= Old Age Pension Order =

The Old Age Pension Order is a close cousin of the postal order that was issued between 1909 and 2005 in the United Kingdom. They were also issued in the Isle of Man and Northern Ireland, but information about these issues are missing and/or undocumented.

The old age pension orders were issued in books to those who were receiving the old age pension. It is entirely possible that other types of pension orders were issued to those receiving other pensions.

British Old Age Pension Orders were overprinted for issue in the Isle of Man. It is not yet known when the Manx issues began or ended, because information about them is limited.

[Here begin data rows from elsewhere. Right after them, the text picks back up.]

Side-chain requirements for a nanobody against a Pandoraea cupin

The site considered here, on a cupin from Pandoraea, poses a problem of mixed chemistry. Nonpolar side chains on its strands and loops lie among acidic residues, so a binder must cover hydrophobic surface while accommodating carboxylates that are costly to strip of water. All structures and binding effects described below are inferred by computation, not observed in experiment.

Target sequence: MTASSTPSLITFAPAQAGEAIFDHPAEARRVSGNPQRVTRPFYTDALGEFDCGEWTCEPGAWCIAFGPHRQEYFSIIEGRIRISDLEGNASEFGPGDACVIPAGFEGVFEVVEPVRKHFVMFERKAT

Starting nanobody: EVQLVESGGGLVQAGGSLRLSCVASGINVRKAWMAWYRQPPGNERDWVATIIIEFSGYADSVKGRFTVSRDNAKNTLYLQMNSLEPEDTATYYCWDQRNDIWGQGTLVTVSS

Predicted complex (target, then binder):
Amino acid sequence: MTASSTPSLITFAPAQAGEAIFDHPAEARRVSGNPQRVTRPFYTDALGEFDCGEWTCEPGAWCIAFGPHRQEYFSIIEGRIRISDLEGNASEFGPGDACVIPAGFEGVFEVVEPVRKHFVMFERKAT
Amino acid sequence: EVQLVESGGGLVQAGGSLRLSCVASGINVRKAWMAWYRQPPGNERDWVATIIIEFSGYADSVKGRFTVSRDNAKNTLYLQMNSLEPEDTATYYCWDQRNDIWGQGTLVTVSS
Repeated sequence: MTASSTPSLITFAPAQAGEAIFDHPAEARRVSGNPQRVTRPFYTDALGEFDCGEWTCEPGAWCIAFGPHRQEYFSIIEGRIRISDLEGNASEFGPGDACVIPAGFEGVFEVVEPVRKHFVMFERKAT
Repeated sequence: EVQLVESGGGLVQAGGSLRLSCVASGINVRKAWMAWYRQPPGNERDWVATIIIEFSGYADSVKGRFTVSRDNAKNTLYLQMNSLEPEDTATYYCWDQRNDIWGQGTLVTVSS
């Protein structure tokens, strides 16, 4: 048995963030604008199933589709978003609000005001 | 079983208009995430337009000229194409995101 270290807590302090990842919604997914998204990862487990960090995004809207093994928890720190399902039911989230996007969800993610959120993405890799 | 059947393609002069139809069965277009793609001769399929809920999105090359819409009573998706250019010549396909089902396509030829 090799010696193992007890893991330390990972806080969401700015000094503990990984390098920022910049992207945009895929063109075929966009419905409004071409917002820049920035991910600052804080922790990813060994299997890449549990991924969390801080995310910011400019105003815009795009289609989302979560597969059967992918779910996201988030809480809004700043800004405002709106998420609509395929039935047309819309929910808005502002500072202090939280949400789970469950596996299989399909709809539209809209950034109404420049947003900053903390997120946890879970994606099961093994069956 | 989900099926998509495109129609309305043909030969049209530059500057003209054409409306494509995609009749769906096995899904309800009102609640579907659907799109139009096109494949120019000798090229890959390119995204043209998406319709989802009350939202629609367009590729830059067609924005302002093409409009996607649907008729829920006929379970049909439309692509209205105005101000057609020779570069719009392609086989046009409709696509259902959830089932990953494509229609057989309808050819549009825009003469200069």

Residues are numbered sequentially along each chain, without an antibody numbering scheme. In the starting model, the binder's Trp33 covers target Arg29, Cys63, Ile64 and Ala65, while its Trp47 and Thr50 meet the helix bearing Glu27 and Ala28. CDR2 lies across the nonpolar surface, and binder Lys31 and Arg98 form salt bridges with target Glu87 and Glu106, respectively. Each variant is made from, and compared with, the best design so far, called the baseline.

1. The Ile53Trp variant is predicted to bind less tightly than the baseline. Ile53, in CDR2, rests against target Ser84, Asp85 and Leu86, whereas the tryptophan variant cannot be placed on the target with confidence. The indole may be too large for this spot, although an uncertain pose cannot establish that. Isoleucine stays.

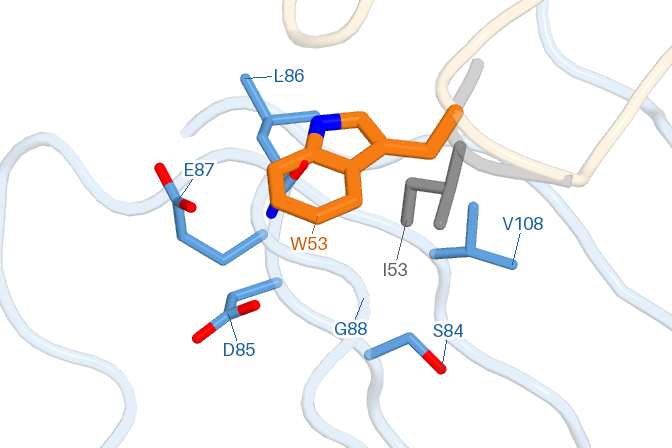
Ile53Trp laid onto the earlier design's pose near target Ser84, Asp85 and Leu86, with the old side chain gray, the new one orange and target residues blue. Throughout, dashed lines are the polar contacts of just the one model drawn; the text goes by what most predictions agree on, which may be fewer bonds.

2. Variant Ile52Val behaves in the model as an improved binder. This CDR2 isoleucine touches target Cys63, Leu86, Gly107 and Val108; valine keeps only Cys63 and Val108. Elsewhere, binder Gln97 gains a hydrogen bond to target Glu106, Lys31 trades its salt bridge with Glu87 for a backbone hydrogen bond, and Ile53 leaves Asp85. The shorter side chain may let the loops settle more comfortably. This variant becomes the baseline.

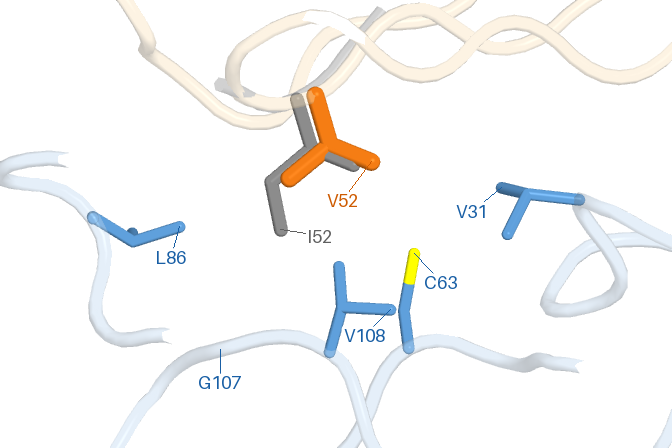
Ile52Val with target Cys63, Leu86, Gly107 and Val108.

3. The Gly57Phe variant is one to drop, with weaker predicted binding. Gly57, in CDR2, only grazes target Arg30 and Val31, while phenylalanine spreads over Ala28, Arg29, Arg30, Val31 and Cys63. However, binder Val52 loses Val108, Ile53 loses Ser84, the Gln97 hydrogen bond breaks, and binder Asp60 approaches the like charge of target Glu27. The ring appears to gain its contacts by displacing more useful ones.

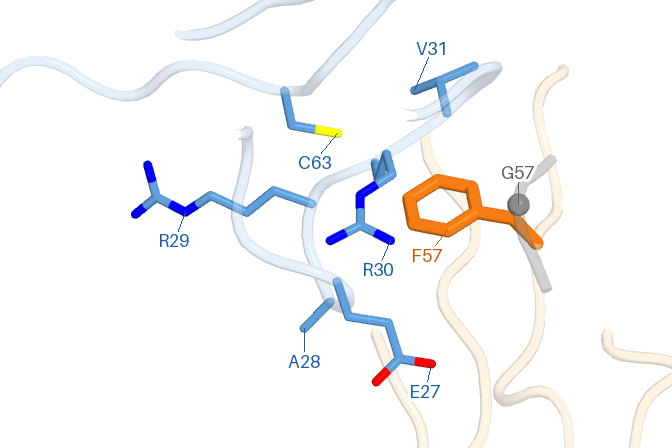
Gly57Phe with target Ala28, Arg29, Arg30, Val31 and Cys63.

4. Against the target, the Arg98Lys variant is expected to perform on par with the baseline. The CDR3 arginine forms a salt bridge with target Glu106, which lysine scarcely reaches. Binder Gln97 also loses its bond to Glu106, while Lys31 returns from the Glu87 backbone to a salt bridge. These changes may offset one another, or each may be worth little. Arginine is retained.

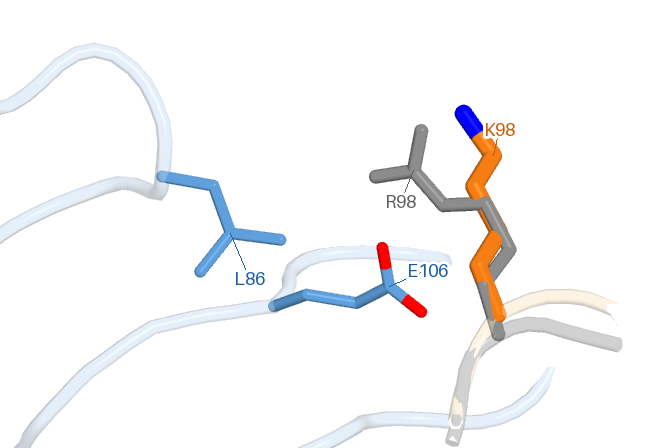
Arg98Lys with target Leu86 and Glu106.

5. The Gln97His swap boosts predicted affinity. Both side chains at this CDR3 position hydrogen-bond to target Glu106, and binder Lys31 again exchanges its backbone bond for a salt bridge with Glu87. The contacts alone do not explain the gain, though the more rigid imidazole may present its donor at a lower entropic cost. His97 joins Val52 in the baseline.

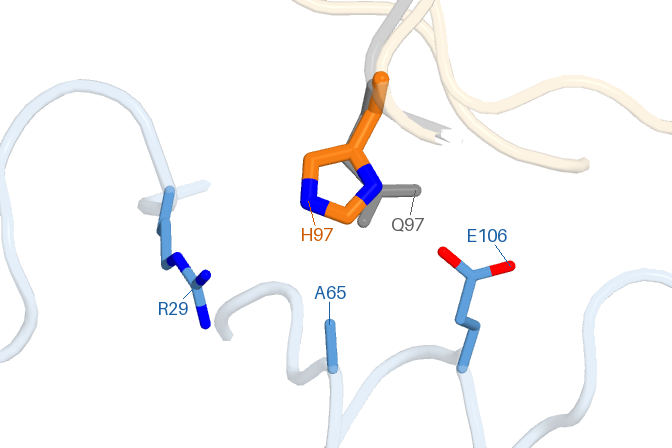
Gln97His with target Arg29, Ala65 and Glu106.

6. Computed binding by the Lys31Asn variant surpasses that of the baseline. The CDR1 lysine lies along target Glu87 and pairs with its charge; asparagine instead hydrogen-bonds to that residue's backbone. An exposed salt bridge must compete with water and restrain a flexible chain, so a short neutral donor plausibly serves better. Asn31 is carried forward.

==Overprints on Postal Orders==

In a British “Post Office Circular” of 24 October 1916, an announcement was made about a temporary issue:

OLD AGE PENSIONS
Additional Allowances
Payment of arrears of additional allowances will be made by means of Postal Orders overprinted or stamped “Old Age Pensions, Additional Allowance.” The orders used will be of the following values:-6d., 1s., 2s., 2s.6d., 3s., 4s., 5s., 7s.6d., 10s., 12s.6d. and £1, and they will be issued by Supervisors of Customs and Excise, who will initial (or sign) the orders and insert (by means of a stamp or in writing) the date of issue in the space provided for “Issuing Office Stamp.” The word “Supervisor” will replace the word “Postmaster.”
The payment of these orders will be subject to the rules governing the payment of ordinary Postal Orders. After payment they should be claimed on the Postal Order docket and forwarded to the Metropolitan Office of Account with the other Paid Orders.

As of 2010, no surviving examples of these have been recorded.

See Postal Order News #96, April 2010, p. 5, issued by the Postal Order Society

==Collectability of the Old Age Pension Orders==

Extant old age pension orders are quite scarce; accordingly, very few notaphilists are collecting them, and they have never been catalogued.